Stay Invested Through Market Turmoil – UBS

Editorial Staff 7 July 2022


The wealth management firm argues that investors mustn't capitulate as markets are hit by concerns about inflation, rates and disruptions.

Clients should stay invested in markets even though conditions are volatile, UBS argues, echoing a theme from other banks about how it is a mistake to abandon the field.

“Looking ahead, the main driver of markets in the second half of this year will be investor perceptions of whether we are headed for stagflation, reflation, a soft landing, or a slump. We believe that it is important for investors to stay invested,” Iqbal Khan (pictured), co-president UBS Global Wealth Management, told a recent conference in Singapore. 

His colleague, August Hatecke, who is co-head UBS Wealth Management Asia-Pacific, said: “While the economic outlook for H2 might be challenging, we stress the importance of being invested, arguably more defensively at this stage in view of elevated inflation levels. Against the current macroeconomic environment, investors may wish to diversify with alternatives through hedge funds and endowment-style investing.”

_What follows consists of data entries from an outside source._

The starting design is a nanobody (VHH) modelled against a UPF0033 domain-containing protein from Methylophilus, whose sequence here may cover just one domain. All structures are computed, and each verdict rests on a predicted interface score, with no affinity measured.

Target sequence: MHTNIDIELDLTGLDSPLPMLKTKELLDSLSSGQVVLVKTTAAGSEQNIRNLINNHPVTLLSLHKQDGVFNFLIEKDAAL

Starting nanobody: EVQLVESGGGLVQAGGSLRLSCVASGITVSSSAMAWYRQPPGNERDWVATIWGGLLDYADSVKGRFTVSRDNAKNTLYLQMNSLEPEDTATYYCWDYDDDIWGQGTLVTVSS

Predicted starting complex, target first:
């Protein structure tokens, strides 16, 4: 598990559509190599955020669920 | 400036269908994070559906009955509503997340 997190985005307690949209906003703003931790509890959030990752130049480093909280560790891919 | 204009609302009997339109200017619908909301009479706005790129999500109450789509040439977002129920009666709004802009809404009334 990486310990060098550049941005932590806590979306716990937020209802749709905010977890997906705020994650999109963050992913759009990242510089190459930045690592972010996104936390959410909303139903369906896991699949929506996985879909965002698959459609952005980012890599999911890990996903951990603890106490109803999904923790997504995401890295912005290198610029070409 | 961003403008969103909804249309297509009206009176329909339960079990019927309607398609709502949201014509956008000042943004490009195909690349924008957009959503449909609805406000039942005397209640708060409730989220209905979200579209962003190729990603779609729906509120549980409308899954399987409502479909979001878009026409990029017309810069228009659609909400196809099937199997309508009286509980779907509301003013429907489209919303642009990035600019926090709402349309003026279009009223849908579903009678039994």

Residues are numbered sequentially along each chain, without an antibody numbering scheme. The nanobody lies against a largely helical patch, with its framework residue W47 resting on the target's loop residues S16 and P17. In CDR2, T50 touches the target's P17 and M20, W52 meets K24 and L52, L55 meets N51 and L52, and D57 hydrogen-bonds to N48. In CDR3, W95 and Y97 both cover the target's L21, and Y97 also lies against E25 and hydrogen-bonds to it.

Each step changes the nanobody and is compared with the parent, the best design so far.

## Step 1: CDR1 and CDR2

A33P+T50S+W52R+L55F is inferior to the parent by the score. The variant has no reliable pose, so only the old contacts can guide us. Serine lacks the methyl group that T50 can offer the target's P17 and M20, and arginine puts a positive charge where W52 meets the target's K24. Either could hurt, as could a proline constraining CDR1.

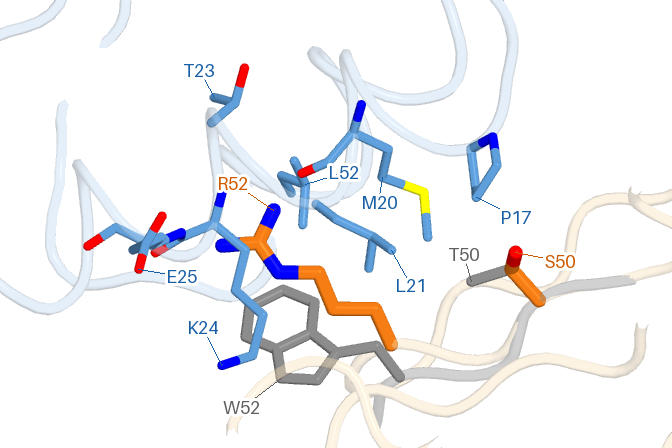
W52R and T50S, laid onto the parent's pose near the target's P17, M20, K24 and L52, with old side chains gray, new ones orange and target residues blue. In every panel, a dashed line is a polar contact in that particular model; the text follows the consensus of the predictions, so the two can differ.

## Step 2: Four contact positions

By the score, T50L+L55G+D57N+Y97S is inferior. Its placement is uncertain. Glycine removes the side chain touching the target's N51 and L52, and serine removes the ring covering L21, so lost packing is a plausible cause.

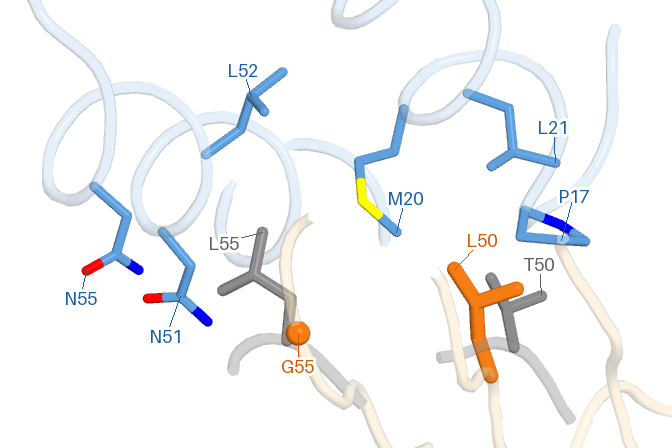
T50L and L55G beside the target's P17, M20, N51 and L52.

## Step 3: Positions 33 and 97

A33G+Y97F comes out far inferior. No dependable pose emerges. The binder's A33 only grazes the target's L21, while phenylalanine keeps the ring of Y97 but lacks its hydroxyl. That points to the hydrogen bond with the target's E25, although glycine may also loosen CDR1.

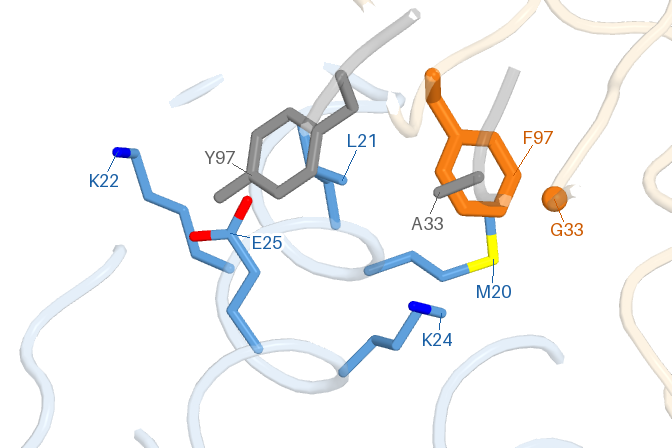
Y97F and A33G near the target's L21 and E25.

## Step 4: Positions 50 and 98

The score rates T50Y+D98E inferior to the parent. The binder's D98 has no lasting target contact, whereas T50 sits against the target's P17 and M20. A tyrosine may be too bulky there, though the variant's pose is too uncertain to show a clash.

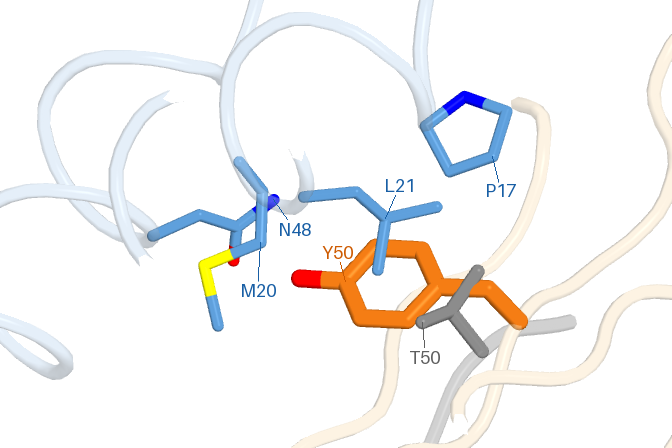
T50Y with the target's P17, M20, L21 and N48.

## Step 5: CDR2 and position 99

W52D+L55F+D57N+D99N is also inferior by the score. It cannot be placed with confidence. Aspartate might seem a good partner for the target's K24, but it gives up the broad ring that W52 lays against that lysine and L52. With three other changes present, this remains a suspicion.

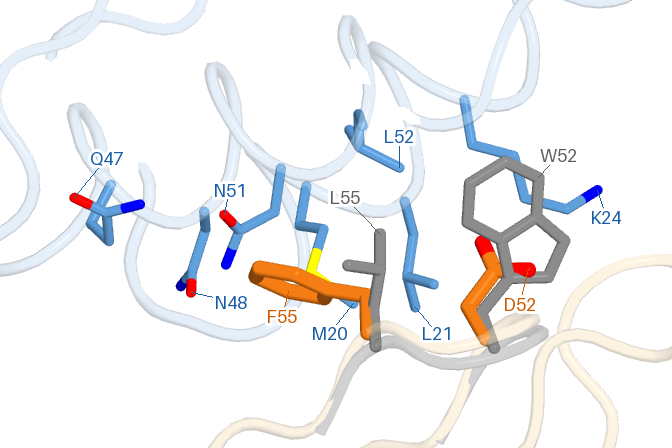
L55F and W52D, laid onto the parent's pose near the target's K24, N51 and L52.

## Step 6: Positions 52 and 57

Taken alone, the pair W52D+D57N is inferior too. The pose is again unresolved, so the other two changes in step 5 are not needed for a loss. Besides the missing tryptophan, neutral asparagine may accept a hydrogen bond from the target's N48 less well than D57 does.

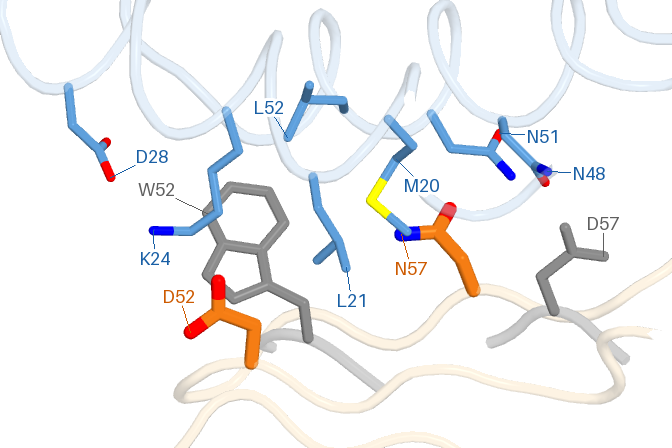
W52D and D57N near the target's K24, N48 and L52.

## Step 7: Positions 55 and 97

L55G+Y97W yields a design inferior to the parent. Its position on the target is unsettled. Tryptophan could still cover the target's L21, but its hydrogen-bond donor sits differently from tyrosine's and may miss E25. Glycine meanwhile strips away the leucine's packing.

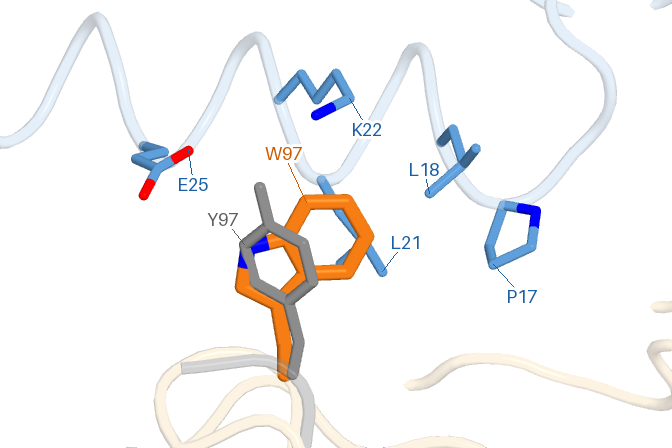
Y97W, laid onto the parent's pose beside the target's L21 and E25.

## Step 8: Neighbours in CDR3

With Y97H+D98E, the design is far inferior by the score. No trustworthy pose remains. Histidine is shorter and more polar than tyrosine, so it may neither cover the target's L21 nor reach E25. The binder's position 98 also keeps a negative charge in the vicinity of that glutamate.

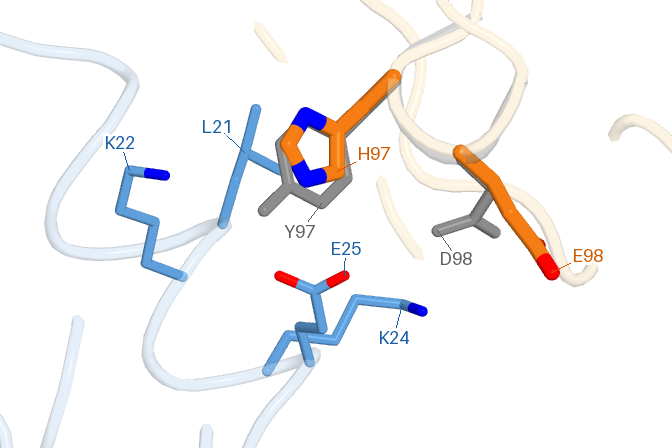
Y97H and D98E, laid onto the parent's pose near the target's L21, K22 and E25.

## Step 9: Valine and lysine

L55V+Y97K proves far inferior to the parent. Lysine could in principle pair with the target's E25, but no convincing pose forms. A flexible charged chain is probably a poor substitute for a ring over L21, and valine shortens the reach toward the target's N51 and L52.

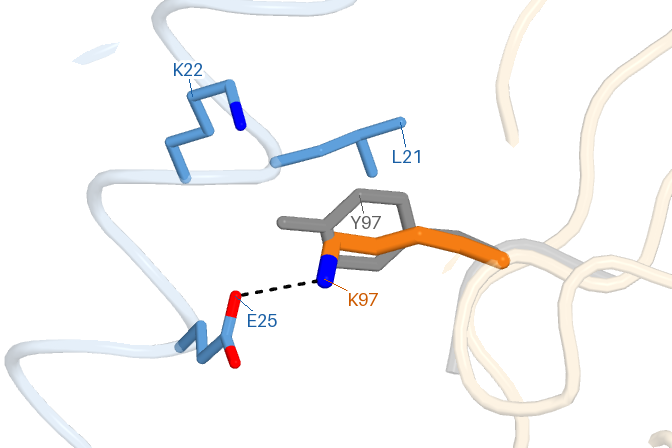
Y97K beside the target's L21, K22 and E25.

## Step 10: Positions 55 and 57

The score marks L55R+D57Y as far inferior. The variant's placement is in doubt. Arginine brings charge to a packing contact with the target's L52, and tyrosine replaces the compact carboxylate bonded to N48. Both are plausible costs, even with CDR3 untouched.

Such views chime with recent comments from Citigroup. The US bank told this news service a few days ago that Investors should think about moving cash into high-quality bonds to protect against inflation and position for a likely rally in the tech stock sector that has been indiscriminately pulled down this year.

Elsewhere at the Singapore conference, UBS’s Khan said that as Asian countries reopen from Covid-19 restrictions, he predicts an increase in the number of family offices and entrepreneurs in the new economy sector.

The rise in digital adoption among clients is why the Swiss bank has launched UBS Circle One in APAC – an innovation to bring the best actionable investment ideas to clients, Khan said.

“We recommend that investors should look to build a robust portfolio that can grow regardless of where the global economy heads. They should prioritise a liquidity portfolio that meets three to five years of cash flow needs, consisting of a mix of cash, cash alternatives, and short-duration bonds,” Tan Min Lan, head chief investment officer, Asia-Pacific at UBS Global Wealth Management, added. “Adding to defensive and quality value stocks should be considered, while capital-protected strategies can be used to mitigate downside risks. Also, investors with holding power could use the sell-off to build longer-term positions in areas where structural fundamentals remain intact. Such themes include 5G, greentech, the ABCs (artificial intelligence, big data, cybersecurity) of tech, and China’s digital economy leaders.”